众人纷纷看向申元正,还真有人发现并没有几人去过他家,见过他夫人,有些与他平日相熟的官员们大多数都被约在别的地方或者他们自己家。
慕容娇皱了皱眉,指了指上面的水果,谢千寻秒懂立马就给她拿下来了,巴拉巴拉说了半天都快给她喉咙冒烟了。

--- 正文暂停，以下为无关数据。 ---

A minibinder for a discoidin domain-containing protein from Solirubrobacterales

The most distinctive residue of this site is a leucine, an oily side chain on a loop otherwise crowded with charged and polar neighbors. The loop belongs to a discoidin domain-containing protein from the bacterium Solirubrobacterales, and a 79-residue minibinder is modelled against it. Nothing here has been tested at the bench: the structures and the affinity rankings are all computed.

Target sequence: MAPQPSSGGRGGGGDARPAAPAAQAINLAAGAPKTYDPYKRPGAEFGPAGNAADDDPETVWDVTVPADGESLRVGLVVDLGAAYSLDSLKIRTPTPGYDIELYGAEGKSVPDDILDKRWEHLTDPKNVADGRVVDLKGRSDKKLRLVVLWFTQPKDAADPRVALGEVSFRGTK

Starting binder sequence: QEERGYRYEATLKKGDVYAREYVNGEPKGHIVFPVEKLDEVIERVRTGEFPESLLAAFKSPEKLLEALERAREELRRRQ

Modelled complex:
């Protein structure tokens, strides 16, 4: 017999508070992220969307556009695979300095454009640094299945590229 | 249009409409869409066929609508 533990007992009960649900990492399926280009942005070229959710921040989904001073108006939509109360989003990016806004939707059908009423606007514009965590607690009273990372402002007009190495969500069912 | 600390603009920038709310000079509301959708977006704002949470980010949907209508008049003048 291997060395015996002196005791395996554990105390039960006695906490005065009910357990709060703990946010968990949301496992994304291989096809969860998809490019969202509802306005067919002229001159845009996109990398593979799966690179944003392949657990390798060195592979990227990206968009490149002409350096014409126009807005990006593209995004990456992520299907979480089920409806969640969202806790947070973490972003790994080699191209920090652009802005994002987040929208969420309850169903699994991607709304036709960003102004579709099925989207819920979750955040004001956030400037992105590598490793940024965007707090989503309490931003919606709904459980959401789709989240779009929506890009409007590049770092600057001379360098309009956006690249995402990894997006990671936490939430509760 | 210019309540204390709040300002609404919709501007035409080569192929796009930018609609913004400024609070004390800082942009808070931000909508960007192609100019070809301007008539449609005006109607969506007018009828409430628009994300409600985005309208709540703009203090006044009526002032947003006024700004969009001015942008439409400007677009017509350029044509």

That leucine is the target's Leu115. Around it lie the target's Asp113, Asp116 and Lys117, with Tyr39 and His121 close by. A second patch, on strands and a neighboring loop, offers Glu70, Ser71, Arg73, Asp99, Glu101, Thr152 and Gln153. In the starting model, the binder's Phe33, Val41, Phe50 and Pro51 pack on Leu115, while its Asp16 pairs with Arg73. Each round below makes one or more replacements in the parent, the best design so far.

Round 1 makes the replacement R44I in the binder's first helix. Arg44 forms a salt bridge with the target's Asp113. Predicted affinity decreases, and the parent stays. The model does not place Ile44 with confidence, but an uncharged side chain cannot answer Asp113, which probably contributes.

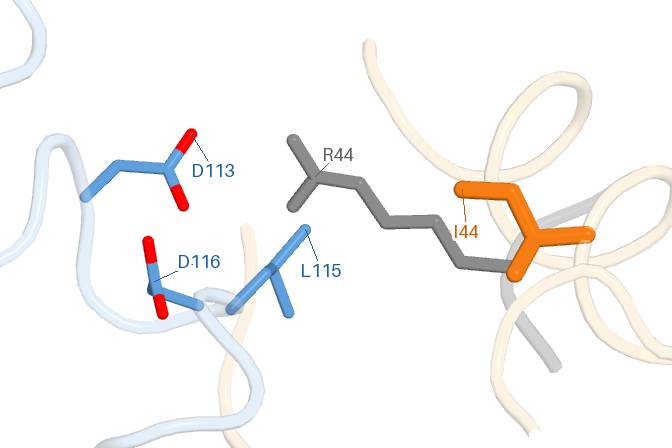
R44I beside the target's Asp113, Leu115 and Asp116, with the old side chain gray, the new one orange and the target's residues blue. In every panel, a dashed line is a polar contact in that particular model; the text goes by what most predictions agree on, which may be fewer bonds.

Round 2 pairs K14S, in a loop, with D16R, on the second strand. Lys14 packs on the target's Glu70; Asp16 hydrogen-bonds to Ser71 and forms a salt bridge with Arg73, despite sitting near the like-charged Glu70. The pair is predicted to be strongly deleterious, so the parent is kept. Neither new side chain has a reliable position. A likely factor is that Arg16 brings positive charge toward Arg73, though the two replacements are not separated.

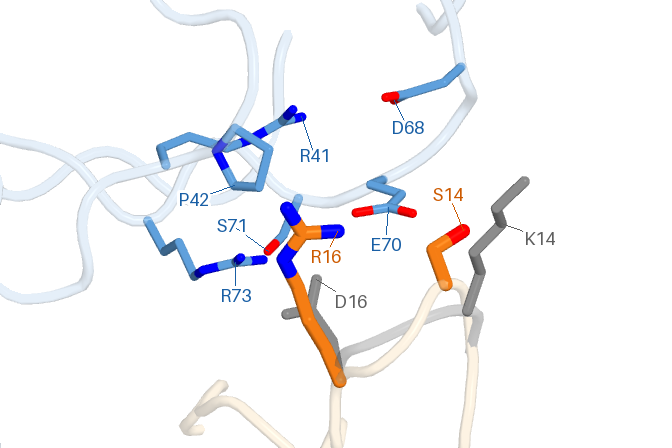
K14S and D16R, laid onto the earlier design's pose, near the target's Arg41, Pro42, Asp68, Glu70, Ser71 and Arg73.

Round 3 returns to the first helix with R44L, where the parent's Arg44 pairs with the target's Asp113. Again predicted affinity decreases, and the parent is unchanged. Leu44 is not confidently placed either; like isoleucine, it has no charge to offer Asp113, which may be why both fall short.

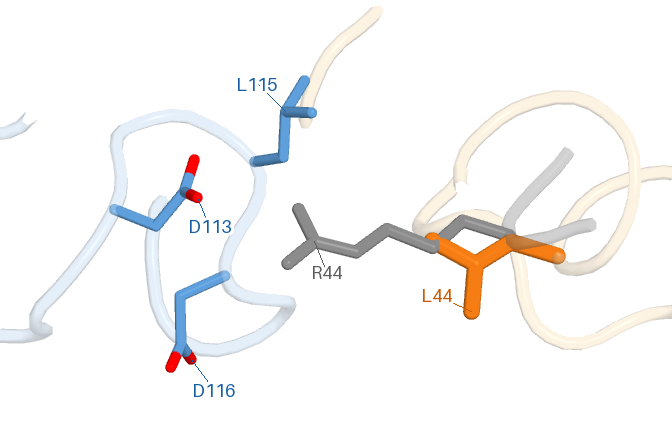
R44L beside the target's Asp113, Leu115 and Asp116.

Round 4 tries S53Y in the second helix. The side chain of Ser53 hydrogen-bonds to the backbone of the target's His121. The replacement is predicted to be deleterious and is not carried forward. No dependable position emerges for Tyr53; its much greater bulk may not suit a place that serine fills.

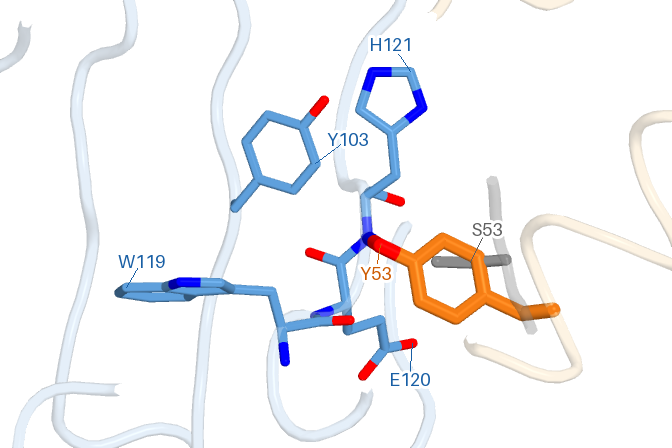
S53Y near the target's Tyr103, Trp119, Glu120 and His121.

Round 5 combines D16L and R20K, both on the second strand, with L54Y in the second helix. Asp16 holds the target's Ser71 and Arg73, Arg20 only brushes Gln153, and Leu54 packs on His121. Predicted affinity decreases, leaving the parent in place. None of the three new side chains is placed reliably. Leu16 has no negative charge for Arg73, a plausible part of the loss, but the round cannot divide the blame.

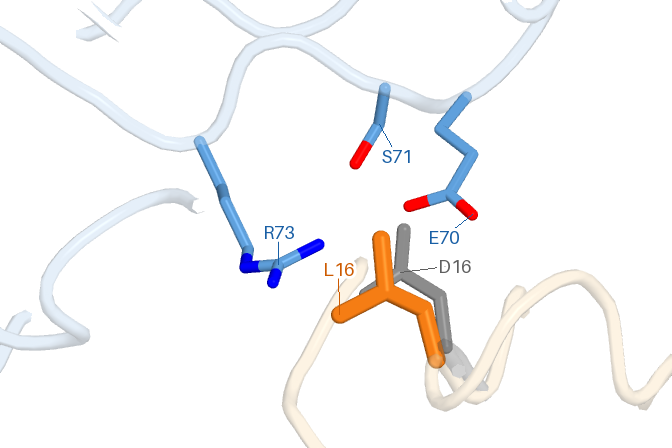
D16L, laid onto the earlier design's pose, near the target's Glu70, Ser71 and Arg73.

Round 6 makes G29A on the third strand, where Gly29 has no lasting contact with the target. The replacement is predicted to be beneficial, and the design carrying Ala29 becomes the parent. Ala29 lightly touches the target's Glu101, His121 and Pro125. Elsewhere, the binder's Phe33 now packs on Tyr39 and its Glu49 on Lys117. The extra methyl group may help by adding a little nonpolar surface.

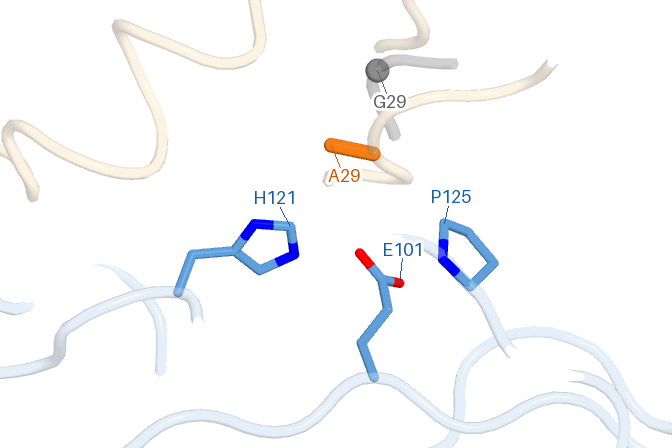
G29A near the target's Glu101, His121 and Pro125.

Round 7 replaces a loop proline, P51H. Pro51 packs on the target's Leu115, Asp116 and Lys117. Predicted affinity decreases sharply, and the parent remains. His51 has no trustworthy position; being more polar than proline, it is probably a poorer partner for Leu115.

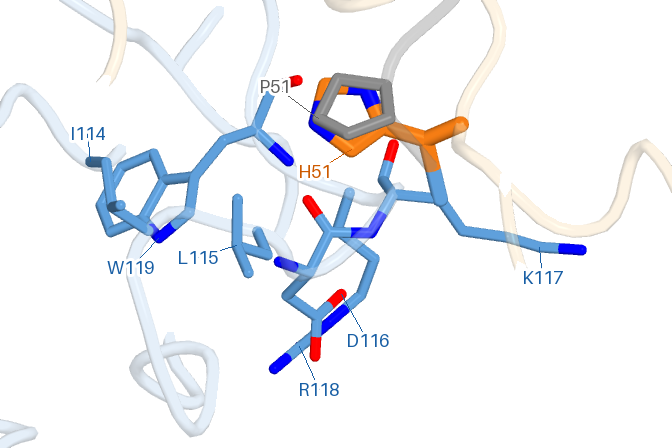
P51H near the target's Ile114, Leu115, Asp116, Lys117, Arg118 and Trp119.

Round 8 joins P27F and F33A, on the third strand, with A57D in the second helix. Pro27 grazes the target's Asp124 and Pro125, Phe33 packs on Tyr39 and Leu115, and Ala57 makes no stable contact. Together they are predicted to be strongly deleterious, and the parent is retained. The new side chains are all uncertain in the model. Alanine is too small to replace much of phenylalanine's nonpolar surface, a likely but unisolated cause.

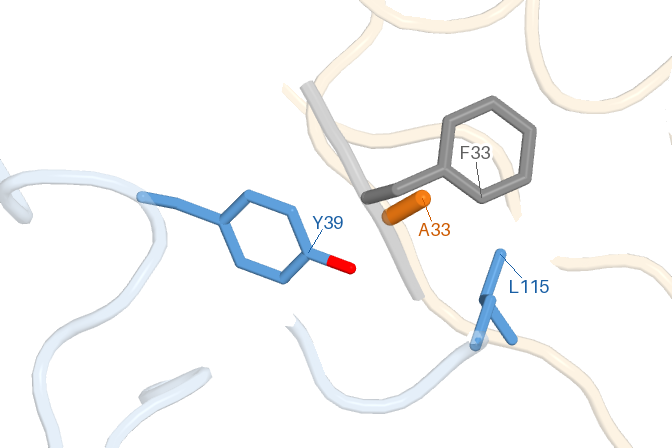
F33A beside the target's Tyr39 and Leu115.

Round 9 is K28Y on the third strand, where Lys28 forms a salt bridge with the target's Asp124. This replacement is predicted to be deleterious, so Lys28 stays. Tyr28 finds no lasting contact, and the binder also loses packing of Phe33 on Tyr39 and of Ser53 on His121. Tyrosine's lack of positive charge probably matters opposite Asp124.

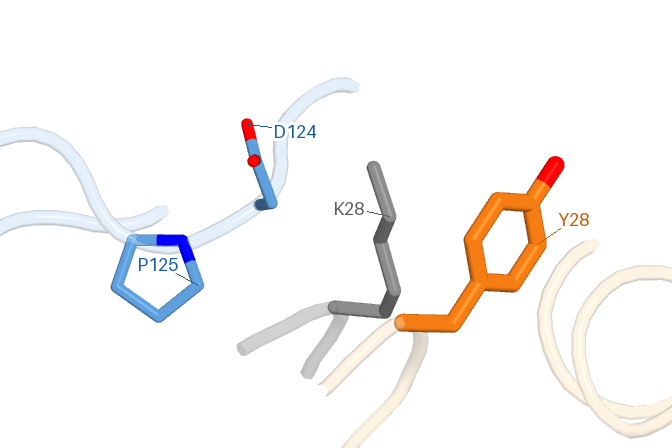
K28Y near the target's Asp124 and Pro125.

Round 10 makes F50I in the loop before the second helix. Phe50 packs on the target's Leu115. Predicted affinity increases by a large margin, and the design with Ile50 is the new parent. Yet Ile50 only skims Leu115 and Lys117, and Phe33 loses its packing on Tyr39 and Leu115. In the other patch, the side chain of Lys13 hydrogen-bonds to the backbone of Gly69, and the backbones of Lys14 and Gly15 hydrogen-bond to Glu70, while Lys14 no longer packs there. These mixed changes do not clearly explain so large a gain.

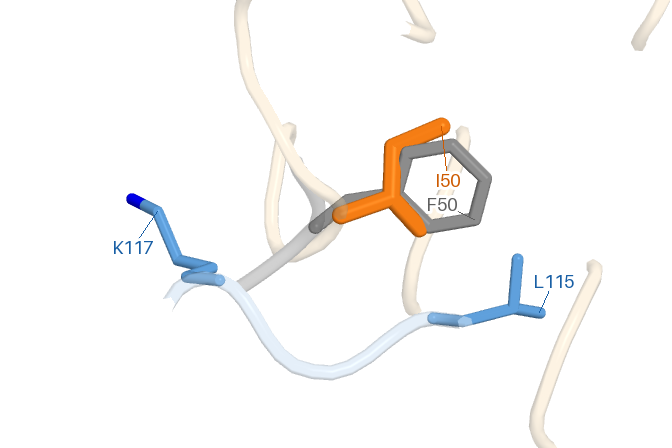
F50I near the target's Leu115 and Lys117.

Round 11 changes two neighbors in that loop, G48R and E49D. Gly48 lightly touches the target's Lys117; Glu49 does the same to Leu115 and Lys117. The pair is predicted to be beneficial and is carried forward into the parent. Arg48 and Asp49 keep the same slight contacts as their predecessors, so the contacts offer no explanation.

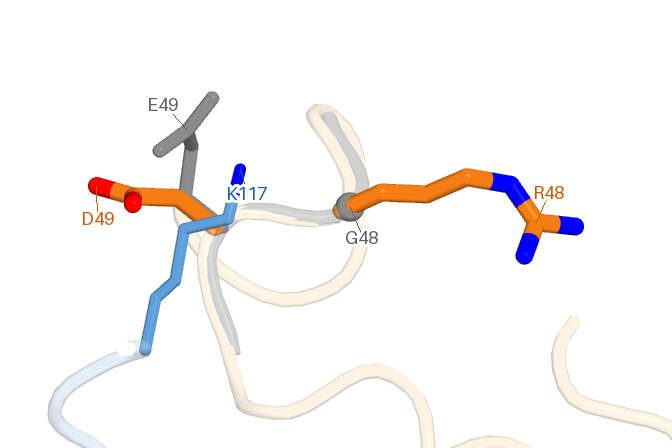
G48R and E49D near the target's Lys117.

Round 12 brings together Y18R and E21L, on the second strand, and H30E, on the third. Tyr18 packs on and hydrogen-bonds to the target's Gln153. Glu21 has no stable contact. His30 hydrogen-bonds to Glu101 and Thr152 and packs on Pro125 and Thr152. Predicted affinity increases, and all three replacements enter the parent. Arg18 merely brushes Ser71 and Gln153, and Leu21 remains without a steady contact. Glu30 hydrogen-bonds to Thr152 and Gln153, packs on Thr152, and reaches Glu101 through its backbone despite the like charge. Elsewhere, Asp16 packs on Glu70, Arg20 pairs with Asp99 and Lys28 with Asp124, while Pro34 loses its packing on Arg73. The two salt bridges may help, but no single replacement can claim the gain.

申元正好像默认了她吃着葡萄,「很对,太子妃观察很仔细,只去过一次就能猜到了,确实我并不怎么回家,家里确实是我夫人管家。」
慕容娇摇摇手指头,嚼了嘴里的葡萄说道:「不止,你应该常住在三生楼吧?」
「太子妃缘何这么问?」申元正唇角微勾。
「很简单,一般来说身为一个正常的女人被你这样的娶进门应该是无比欢喜的,但是什么让她心灰意冷呢?心灰意冷到家里的前厅连你的一盏茶都没有,应该不光是夫君经常不回家。」
这葡萄还不错,挺甜的,「你夫人应该和你闹过吧,而且还发现了你经常去青楼,所以才能淡淡的说出青楼二字。」
申元正:「是又如何,太子妃怎么就笃定我常住三生楼呢?」
慕容娇伸手指了指谢千寻,「你来说说,今日我们在三生楼门口时,那老鸨说的什么。」
谢千寻临危受命一时懵指了指自己,慕容娇坚定的看着他,他清了清嗓子说道:「那老鸨一眼就认出我是七皇子,说我带着人是要拆了她家青楼吗?」
「然后我告诉他我要找礼部侍郎,让他们把人提出来,那老鸨不答应,说是进去的都是她的客人,没有把人提出来的道理。」
他还挠了挠脑袋,就这啊,这有什么问题吗?
慕容娇点点头,记忆不错,又指了指上方的橘子,谢千寻又任劳任怨的去给她拿,她手里剥着橘子一点也不急。
可是众人急啊,听着正好呢,快说,再不说我衝上去给你剥。
慕容娇吃了一口橘子再次开口,「对,就是这样的,不过他还少了一句,他当时偷偷告诉我,三生楼背后靠山很大,就连大理寺去提人都得掂量掂量,诸位大臣们,是这样吗?」
可惜他大哥不在这儿,要不还能亲自问问他。
大臣们突然被Q,一时眼神飘忽不想回答,但也总有实诚人点了点头。
「所以连大理寺提人都得掂量掂量,连七皇子亲自驾到提人都不让进的青楼,我当时就觉得十分诧异,怎么难道得皇帝亲临才让进?面子怎么这么大?」
皇帝有一瞬的黑脸,慕容娇望着他说道:「抱歉了父皇,举个例子嘛!」
她接着言归正传,「所以这么一家异常视皇权如粪土的青楼,为什么要偏偏护着你一个小小的礼部侍郎呢?为什么要因为你一个人而得罪七皇子甚至是他背后的太子府呢?」
「哈哈哈…」申元正笑出了声,「有意思,真有意思,满京城都在说太子妃是个身娇体弱的药罐子,也是个常见难得一见的『京城尼姑』,却不想太子妃是个异常聪明且会点武功之人。」
『京城尼姑』?慕容娇懵了,谁给她起的外号,站出来让她劈死她!
在场众人现在也在深思是什么蒙蔽了他们的双眼…
「你笑个der。」慕容娇眼轱辘斜着骂他。
申元正听不懂她说的什么,但从她的表情可以看出来是骂他的,「我可是夸你呢太子妃,我潜伏在紫幽国京城四十载,你是第一个发现我有问题的。」